- **What is needed**:
Whatever lies between the line that holds "## Candidate 3: LC E51A" and the final line of the records below, both included, should be repeated exactly; leave out the pictures and add nothing.

====== Data records

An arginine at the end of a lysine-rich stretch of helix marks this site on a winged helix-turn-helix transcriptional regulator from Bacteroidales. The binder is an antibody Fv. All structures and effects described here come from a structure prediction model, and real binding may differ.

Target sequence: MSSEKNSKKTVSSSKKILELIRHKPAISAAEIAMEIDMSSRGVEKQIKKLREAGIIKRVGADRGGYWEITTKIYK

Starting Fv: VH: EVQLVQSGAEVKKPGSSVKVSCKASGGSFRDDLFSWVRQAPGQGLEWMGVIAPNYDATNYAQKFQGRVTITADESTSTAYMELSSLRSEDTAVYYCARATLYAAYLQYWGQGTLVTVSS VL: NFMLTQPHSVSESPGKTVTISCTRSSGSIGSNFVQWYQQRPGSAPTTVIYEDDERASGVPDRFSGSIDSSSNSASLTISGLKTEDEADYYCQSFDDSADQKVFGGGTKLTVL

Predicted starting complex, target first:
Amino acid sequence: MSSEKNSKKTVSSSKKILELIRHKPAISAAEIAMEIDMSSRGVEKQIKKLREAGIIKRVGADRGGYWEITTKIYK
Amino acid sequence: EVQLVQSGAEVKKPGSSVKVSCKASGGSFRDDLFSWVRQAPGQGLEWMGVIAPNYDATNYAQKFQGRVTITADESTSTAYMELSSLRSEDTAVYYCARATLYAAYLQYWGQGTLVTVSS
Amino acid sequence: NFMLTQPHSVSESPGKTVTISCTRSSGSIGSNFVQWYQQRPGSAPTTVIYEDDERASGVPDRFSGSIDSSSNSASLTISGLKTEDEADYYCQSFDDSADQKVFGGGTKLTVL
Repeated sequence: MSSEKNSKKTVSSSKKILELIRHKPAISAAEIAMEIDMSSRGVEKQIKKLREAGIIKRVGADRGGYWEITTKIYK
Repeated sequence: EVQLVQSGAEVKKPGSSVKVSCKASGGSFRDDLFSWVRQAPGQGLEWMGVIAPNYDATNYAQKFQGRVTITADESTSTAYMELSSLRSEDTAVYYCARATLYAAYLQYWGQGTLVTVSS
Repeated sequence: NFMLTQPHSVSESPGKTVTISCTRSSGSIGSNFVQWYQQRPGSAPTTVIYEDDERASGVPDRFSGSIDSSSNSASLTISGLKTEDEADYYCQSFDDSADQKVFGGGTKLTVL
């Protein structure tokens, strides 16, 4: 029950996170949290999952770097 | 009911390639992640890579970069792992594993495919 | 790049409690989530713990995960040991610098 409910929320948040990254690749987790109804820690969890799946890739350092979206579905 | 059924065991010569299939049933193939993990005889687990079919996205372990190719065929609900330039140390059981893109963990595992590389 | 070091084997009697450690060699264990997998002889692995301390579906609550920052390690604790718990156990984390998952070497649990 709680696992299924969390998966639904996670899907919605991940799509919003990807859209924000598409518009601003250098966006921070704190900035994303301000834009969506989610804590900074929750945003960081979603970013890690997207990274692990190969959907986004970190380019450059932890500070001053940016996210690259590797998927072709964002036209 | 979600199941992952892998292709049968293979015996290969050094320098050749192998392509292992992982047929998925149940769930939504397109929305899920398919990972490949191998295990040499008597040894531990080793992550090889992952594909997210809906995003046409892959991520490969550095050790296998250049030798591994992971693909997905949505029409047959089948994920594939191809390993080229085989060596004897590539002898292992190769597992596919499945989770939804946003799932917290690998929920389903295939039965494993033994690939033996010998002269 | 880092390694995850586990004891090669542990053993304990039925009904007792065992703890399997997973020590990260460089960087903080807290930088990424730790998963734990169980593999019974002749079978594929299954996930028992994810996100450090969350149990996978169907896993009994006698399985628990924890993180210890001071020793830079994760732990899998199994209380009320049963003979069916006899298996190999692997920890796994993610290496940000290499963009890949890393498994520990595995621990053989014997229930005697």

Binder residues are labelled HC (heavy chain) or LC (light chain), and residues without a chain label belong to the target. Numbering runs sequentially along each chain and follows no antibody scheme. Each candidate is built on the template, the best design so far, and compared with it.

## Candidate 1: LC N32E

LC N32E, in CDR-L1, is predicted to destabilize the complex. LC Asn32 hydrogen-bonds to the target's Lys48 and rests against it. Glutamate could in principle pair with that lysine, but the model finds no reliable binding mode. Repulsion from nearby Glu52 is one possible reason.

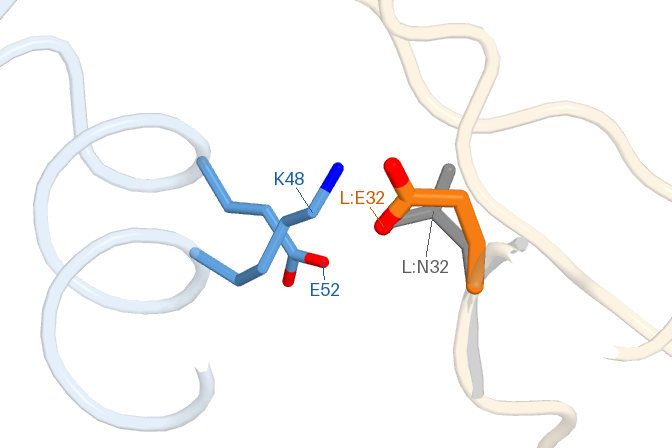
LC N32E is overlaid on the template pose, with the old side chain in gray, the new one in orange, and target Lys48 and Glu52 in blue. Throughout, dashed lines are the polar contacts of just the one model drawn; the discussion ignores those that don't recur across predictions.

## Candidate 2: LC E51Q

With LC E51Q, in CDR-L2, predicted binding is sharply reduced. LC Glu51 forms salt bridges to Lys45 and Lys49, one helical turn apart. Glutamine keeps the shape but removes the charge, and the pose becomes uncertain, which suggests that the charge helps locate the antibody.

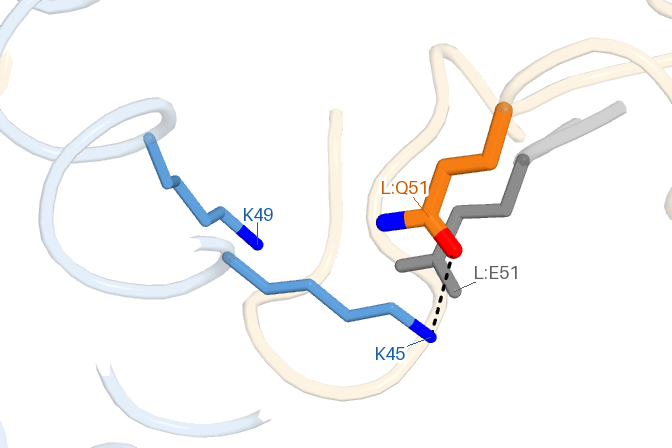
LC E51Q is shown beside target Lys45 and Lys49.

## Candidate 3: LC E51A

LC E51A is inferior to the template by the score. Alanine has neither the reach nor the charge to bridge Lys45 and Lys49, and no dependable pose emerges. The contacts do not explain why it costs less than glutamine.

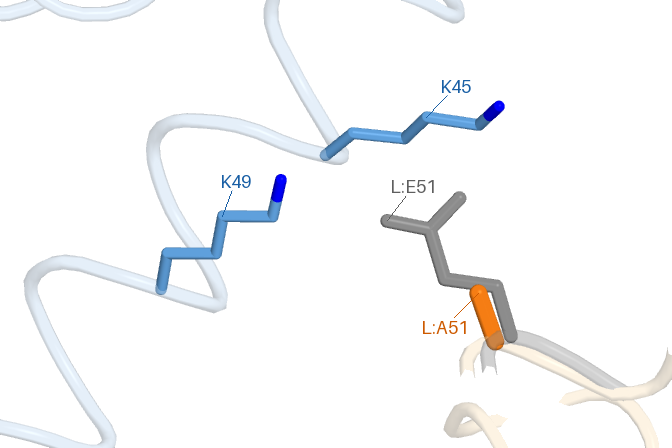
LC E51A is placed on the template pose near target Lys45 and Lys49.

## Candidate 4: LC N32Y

============

- **Written solution**:
## Candidate 3: LC E51A

LC E51A is inferior to the template by the score. Alanine has neither the reach nor the charge to bridge Lys45 and Lys49, and no dependable pose emerges. The contacts do not explain why it costs less than glutamine.

LC E51A is placed on the template pose near target Lys45 and Lys49.

## Candidate 4: LC N32Y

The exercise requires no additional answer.